## TASK REQUIREMENTS
Transcribe the listing that follows in full, exactly, and drop its images.

## DATA SECTION
- - -

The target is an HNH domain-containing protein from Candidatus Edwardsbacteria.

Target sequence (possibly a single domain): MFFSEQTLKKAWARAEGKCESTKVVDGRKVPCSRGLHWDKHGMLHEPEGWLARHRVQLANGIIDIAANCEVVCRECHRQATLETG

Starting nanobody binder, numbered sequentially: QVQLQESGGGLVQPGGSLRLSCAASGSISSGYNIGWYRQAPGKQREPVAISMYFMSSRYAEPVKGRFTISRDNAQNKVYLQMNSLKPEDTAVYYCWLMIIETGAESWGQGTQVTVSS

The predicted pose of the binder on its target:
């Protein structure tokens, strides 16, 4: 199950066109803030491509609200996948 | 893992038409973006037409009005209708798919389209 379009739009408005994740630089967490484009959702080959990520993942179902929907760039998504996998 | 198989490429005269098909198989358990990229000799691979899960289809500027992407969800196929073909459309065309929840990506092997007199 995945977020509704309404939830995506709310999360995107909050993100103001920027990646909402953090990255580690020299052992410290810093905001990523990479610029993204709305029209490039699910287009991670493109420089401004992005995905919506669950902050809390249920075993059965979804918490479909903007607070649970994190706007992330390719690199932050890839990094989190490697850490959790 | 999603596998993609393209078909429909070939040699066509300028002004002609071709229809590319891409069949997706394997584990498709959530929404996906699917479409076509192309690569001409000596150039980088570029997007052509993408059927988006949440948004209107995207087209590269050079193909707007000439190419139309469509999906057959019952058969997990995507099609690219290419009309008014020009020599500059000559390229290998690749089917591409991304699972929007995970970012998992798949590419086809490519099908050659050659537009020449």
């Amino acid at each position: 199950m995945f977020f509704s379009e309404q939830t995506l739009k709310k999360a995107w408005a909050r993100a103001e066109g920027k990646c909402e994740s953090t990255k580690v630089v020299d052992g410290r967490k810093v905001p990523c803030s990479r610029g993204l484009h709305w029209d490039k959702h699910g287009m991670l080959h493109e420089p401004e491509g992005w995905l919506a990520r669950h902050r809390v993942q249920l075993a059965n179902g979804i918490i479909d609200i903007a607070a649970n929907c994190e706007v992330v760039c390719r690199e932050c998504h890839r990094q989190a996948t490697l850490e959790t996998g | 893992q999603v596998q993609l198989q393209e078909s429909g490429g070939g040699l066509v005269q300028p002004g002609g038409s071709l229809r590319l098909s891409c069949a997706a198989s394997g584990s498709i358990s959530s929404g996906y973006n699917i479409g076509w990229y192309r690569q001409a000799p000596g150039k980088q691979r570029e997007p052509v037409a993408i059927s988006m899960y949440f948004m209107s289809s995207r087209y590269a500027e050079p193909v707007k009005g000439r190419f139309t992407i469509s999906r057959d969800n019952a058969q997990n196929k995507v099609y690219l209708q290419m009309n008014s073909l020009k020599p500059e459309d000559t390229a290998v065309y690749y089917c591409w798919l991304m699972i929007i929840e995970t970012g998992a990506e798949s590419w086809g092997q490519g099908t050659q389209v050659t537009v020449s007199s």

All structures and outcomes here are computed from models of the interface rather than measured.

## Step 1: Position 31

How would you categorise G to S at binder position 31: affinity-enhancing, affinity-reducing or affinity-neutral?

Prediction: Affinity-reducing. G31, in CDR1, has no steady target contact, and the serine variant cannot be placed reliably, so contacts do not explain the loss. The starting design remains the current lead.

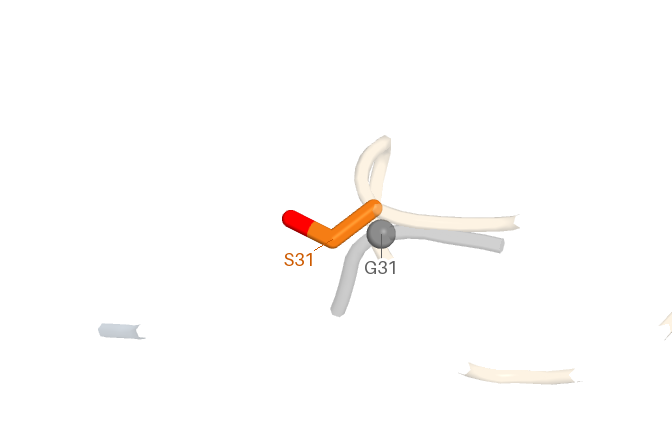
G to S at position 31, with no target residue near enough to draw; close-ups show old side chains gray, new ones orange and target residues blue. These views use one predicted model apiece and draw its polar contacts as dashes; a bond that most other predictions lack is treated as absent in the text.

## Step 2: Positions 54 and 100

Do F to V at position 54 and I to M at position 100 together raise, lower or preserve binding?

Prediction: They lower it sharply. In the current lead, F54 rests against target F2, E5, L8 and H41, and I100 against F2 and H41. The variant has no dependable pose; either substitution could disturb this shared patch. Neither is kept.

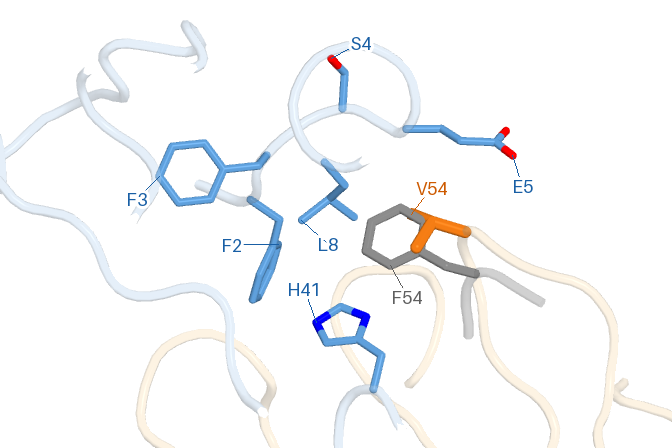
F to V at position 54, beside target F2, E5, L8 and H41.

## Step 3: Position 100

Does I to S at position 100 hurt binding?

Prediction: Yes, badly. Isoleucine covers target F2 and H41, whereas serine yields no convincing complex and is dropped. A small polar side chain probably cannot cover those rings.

- - -

## ANSWER
The target is an HNH domain-containing protein from Candidatus Edwardsbacteria.

Target sequence (possibly a single domain): MFFSEQTLKKAWARAEGKCESTKVVDGRKVPCSRGLHWDKHGMLHEPEGWLARHRVQLANGIIDIAANCEVVCRECHRQATLETG

Starting nanobody binder, numbered sequentially: QVQLQESGGGLVQPGGSLRLSCAASGSISSGYNIGWYRQAPGKQREPVAISMYFMSSRYAEPVKGRFTISRDNAQNKVYLQMNSLKPEDTAVYYCWLMIIETGAESWGQGTQVTVSS

The predicted pose of the binder on its target:
């Protein structure tokens, strides 16, 4: 199950066109803030491509609200996948 | 893992038409973006037409009005209708798919389209 379009739009408005994740630089967490484009959702080959990520993942179902929907760039998504996998 | 198989490429005269098909198989358990990229000799691979899960289809500027992407969800196929073909459309065309929840990506092997007199 995945977020509704309404939830995506709310999360995107909050993100103001920027990646909402953090990255580690020299052992410290810093905001990523990479610029993204709305029209490039699910287009991670493109420089401004992005995905919506669950902050809390249920075993059965979804918490479909903007607070649970994190706007992330390719690199932050890839990094989190490697850490959790 | 999603596998993609393209078909429909070939040699066509300028002004002609071709229809590319891409069949997706394997584990498709959530929404996906699917479409076509192309690569001409000596150039980088570029997007052509993408059927988006949440948004209107995207087209590269050079193909707007000439190419139309469509999906057959019952058969997990995507099609690219290419009309008014020009020599500059000559390229290998690749089917591409991304699972929007995970970012998992798949590419086809490519099908050659050659537009020449």
């Amino acid at each position: 199950m995945f977020f509704s379009e309404q939830t995506l739009k709310k999360a995107w408005a909050r993100a103001e066109g920027k990646c909402e994740s953090t990255k580690v630089v020299d052992g410290r967490k810093v905001p990523c803030s990479r610029g993204l484009h709305w029209d490039k959702h699910g287009m991670l080959h493109e420089p401004e491509g992005w995905l919506a990520r669950h902050r809390v993942q249920l075993a059965n179902g979804i918490i479909d609200i903007a607070a649970n929907c994190e706007v992330v760039c390719r690199e932050c998504h890839r990094q989190a996948t490697l850490e959790t996998g | 893992q999603v596998q993609l198989q393209e078909s429909g490429g070939g040699l066509v005269q300028p002004g002609g038409s071709l229809r590319l098909s891409c069949a997706a198989s394997g584990s498709i358990s959530s929404g996906y973006n699917i479409g076509w990229y192309r690569q001409a000799p000596g150039k980088q691979r570029e997007p052509v037409a993408i059927s988006m899960y949440f948004m209107s289809s995207r087209y590269a500027e050079p193909v707007k009005g000439r190419f139309t992407i469509s999906r057959d969800n019952a058969q997990n196929k995507v099609y690219l209708q290419m009309n008014s073909l020009k020599p500059e459309d000559t390229a290998v065309y690749y089917c591409w798919l991304m699972i929007i929840e995970t970012g998992a990506e798949s590419w086809g092997q490519g099908t050659q389209v050659t537009v020449s007199s």

All structures and outcomes here are computed from models of the interface rather than measured.

## Step 1: Position 31

How would you categorise G to S at binder position 31: affinity-enhancing, affinity-reducing or affinity-neutral?

Prediction: Affinity-reducing. G31, in CDR1, has no steady target contact, and the serine variant cannot be placed reliably, so contacts do not explain the loss. The starting design remains the current lead.

G to S at position 31, with no target residue near enough to draw; close-ups show old side chains gray, new ones orange and target residues blue. These views use one predicted model apiece and draw its polar contacts as dashes; a bond that most other predictions lack is treated as absent in the text.

## Step 2: Positions 54 and 100

Do F to V at position 54 and I to M at position 100 together raise, lower or preserve binding?

Prediction: They lower it sharply. In the current lead, F54 rests against target F2, E5, L8 and H41, and I100 against F2 and H41. The variant has no dependable pose; either substitution could disturb this shared patch. Neither is kept.

F to V at position 54, beside target F2, E5, L8 and H41.

## Step 3: Position 100

Does I to S at position 100 hurt binding?

Prediction: Yes, badly. Isoleucine covers target F2 and H41, whereas serine yields no convincing complex and is dropped. A small polar side chain probably cannot cover those rings.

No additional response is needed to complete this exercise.